Personal information
- Full name: Vladimir Sergeyevich Susin
- Date of birth: 11 June 1956
- Place of birth: Kaluga, Russian SFSR, USSR
- Date of death: 26 November 2025 (aged 69)
- Height: 1.72 m (5 ft 8 in)
- Position: Striker

Senior career*
- Years: Team / Apps / (Gls)
- 1978–1979: Lokomotiv Moscow / 14 / (1)
- 1979: FC Lokomotiv Kaluga
- 1980–1981: SKA Khabarovsk / 91 / (16)
- 1982: FC Lokomotiv Moscow / 9 / (0)
- 1983: SKA Khabarovsk / 39 / (6)

Managerial career
- 1994–1995: SKA Khabarovsk (assistant)
- 1996–1998: SKA Khabarovsk
- 1999–2001: Okean Nakhodka
- 2002–2005: FC Smena Komsomolsk-na-Amure
- 2006–2009: FC LuTEK-Energiya Luchegorsk (assistant)
- 2010: FC Mostovik-Primorye Ussuriysk

= Vladimir Susin =

Russian footballer and manager (1956–2025)

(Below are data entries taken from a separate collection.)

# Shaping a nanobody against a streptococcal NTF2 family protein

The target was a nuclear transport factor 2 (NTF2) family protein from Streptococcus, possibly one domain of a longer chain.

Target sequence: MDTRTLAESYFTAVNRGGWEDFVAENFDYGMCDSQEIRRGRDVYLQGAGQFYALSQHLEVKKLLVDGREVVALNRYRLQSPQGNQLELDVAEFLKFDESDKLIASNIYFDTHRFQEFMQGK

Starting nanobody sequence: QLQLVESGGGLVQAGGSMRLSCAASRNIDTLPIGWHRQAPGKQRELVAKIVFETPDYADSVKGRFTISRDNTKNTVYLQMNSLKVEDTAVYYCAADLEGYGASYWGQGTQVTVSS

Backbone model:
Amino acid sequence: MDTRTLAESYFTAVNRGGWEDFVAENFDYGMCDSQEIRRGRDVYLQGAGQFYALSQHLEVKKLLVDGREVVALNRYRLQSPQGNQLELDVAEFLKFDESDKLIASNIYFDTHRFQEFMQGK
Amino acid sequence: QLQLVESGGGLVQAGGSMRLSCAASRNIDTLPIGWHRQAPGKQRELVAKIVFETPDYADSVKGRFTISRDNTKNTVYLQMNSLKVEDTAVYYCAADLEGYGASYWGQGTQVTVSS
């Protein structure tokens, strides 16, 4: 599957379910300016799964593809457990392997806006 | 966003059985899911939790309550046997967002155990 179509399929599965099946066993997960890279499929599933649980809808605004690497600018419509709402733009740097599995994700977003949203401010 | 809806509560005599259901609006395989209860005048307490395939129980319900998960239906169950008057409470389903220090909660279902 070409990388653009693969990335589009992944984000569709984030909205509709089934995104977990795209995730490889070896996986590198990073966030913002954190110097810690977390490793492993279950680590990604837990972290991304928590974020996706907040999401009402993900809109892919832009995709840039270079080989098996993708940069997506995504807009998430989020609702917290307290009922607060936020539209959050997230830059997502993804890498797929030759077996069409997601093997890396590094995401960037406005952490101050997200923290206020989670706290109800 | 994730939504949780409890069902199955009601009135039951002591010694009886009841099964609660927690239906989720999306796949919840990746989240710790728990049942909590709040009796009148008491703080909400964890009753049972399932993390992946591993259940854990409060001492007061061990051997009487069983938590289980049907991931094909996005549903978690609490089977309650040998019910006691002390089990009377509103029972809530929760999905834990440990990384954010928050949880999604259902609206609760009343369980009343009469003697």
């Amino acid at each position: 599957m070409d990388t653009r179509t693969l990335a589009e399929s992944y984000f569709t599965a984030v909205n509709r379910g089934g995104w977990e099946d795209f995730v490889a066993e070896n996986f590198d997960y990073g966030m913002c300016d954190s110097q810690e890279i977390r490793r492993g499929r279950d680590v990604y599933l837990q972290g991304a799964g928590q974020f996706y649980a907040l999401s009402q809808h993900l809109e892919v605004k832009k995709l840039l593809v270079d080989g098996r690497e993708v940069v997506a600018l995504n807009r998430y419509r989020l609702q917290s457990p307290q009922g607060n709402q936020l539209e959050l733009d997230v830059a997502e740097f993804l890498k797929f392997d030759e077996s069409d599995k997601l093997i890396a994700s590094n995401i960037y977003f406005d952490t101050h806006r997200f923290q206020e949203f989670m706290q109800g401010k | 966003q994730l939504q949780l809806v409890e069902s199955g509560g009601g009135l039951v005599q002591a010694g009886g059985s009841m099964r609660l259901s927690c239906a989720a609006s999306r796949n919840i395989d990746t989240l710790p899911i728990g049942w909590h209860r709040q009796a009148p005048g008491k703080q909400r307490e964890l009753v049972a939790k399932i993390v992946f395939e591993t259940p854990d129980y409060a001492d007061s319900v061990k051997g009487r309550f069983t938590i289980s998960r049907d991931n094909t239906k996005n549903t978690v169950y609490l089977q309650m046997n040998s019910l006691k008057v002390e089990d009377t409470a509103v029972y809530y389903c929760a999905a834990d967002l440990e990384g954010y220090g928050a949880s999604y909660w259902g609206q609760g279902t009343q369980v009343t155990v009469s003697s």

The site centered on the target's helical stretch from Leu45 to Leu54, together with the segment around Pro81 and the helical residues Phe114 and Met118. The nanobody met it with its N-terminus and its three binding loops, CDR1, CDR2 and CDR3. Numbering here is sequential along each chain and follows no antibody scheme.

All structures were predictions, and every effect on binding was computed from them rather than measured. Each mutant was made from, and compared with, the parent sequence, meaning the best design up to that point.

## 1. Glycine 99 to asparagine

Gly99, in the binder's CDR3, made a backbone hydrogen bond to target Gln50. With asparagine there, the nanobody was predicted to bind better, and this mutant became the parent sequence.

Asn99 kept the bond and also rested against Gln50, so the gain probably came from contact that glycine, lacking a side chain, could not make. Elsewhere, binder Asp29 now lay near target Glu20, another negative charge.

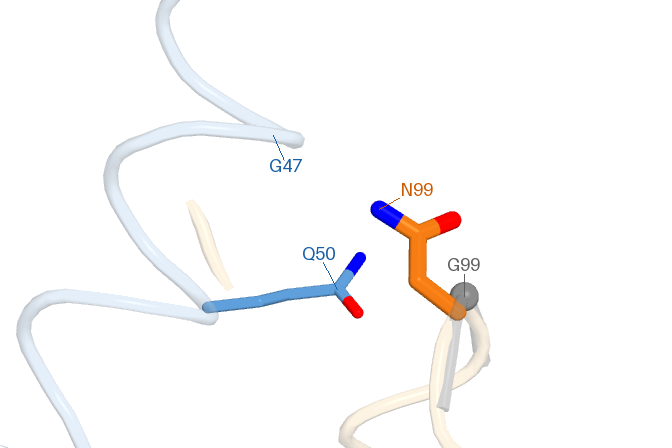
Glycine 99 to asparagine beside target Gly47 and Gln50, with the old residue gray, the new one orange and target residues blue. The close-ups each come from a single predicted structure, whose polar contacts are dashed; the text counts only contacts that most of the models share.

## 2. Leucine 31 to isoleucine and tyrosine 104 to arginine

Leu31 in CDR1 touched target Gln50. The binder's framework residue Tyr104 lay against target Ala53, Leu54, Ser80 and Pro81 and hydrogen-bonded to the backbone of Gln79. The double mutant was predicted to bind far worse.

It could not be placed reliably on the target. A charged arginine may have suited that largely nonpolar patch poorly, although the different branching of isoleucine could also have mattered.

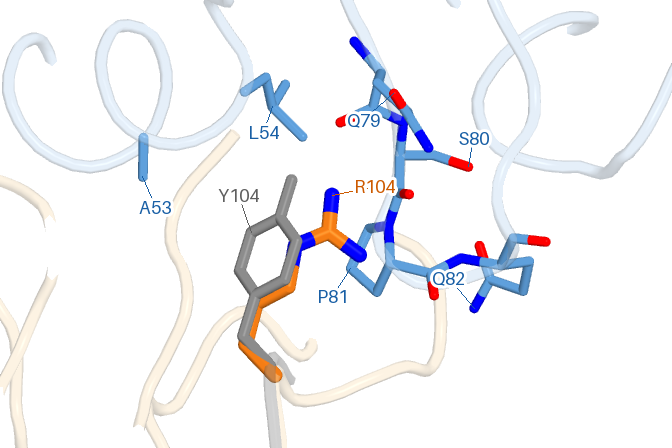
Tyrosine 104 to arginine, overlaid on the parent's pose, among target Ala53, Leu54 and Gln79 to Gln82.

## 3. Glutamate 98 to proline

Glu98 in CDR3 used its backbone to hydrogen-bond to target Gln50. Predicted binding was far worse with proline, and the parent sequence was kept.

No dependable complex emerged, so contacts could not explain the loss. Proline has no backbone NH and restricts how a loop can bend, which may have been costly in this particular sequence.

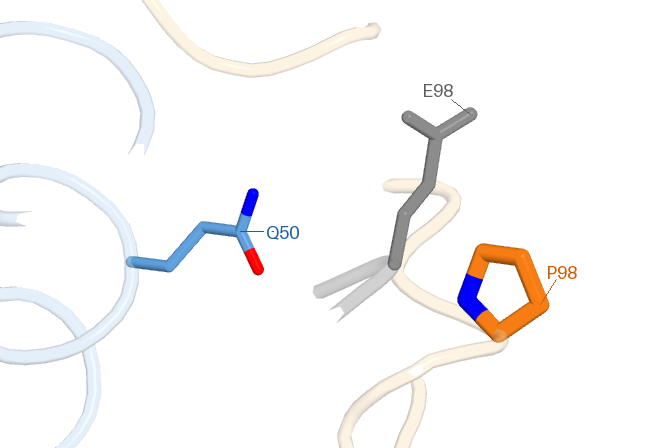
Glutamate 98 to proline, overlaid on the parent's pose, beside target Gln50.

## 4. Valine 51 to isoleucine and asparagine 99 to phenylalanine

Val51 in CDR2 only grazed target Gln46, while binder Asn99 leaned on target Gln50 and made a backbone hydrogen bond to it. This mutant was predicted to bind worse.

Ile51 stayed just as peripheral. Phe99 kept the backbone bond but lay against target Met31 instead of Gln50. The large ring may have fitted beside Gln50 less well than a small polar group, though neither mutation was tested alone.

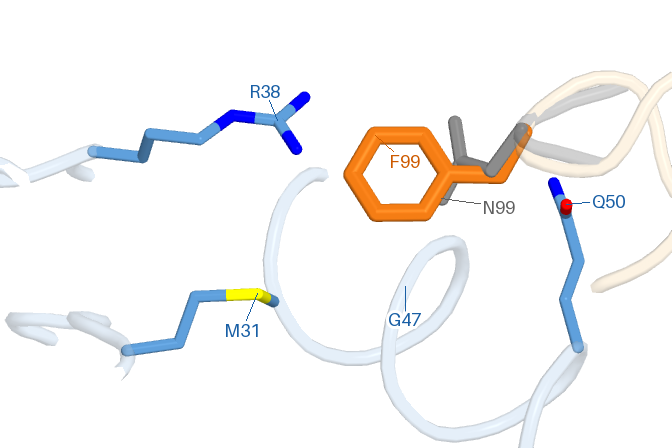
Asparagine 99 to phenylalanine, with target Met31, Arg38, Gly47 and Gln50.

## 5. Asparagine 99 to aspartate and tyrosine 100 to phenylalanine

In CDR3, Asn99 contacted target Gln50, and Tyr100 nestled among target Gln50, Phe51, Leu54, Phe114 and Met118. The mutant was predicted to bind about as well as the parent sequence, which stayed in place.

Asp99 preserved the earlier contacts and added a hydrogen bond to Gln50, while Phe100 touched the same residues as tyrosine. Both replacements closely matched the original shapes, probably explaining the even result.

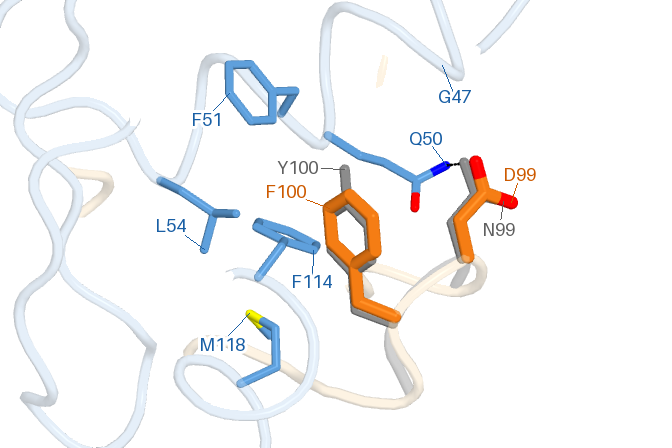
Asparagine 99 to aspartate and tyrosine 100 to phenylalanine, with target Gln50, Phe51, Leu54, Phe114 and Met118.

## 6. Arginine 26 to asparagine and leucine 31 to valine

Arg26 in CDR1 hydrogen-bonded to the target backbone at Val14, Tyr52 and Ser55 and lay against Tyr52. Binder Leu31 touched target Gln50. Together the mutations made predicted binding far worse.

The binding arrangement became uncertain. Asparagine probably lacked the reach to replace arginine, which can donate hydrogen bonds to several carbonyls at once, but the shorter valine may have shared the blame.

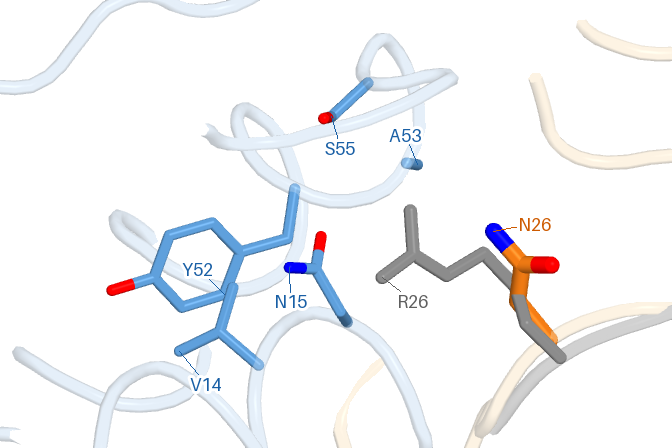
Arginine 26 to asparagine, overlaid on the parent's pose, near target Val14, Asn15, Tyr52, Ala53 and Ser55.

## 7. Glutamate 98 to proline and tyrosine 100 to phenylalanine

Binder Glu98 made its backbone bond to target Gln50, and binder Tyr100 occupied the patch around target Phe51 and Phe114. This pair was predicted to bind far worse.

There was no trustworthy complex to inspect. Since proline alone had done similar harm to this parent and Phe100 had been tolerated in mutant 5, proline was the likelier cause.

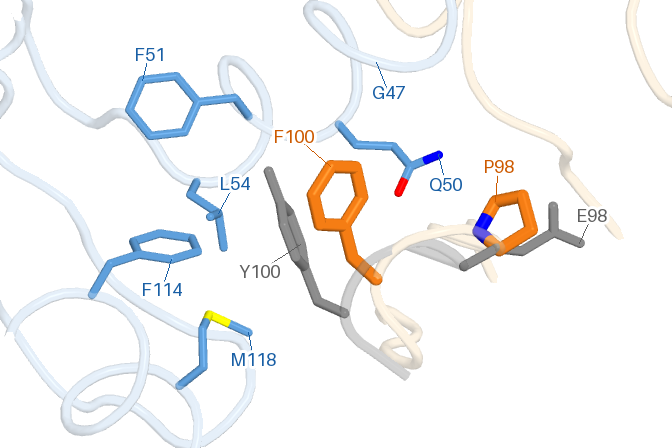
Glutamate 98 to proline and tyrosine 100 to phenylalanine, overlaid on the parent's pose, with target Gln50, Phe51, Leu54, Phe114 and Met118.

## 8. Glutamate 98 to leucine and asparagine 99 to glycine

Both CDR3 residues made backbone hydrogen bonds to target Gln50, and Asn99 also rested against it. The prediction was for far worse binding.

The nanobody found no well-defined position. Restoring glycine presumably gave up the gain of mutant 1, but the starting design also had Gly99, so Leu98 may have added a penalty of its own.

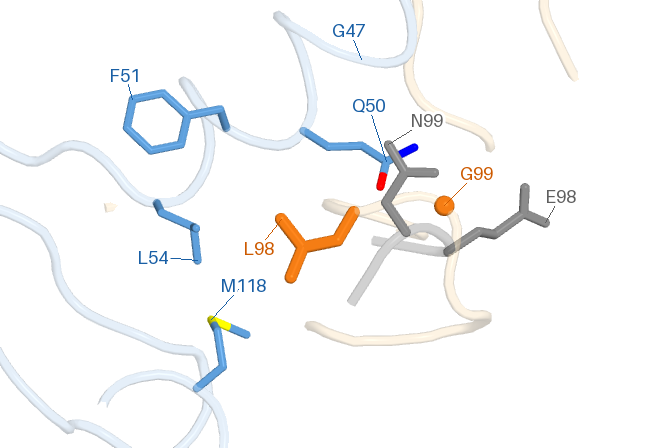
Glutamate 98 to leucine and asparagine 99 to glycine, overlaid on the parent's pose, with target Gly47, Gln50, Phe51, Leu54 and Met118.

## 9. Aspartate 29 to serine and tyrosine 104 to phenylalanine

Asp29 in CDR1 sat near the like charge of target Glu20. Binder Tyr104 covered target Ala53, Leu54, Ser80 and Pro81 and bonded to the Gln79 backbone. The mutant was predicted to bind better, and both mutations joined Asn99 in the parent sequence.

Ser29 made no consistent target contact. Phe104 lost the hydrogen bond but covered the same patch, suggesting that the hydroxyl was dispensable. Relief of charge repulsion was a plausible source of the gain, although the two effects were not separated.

Vladimir Sergeyevich Susin (Владимир Серге́евич Сусин; 11 June 1956 – 26 November 2025) was a Russian professional football coach and a player. He last managed FC Mostovik-Primorye Ussuriysk in the Russian Second Division in 2010. Susin died on 26 November 2025, at the age of 69.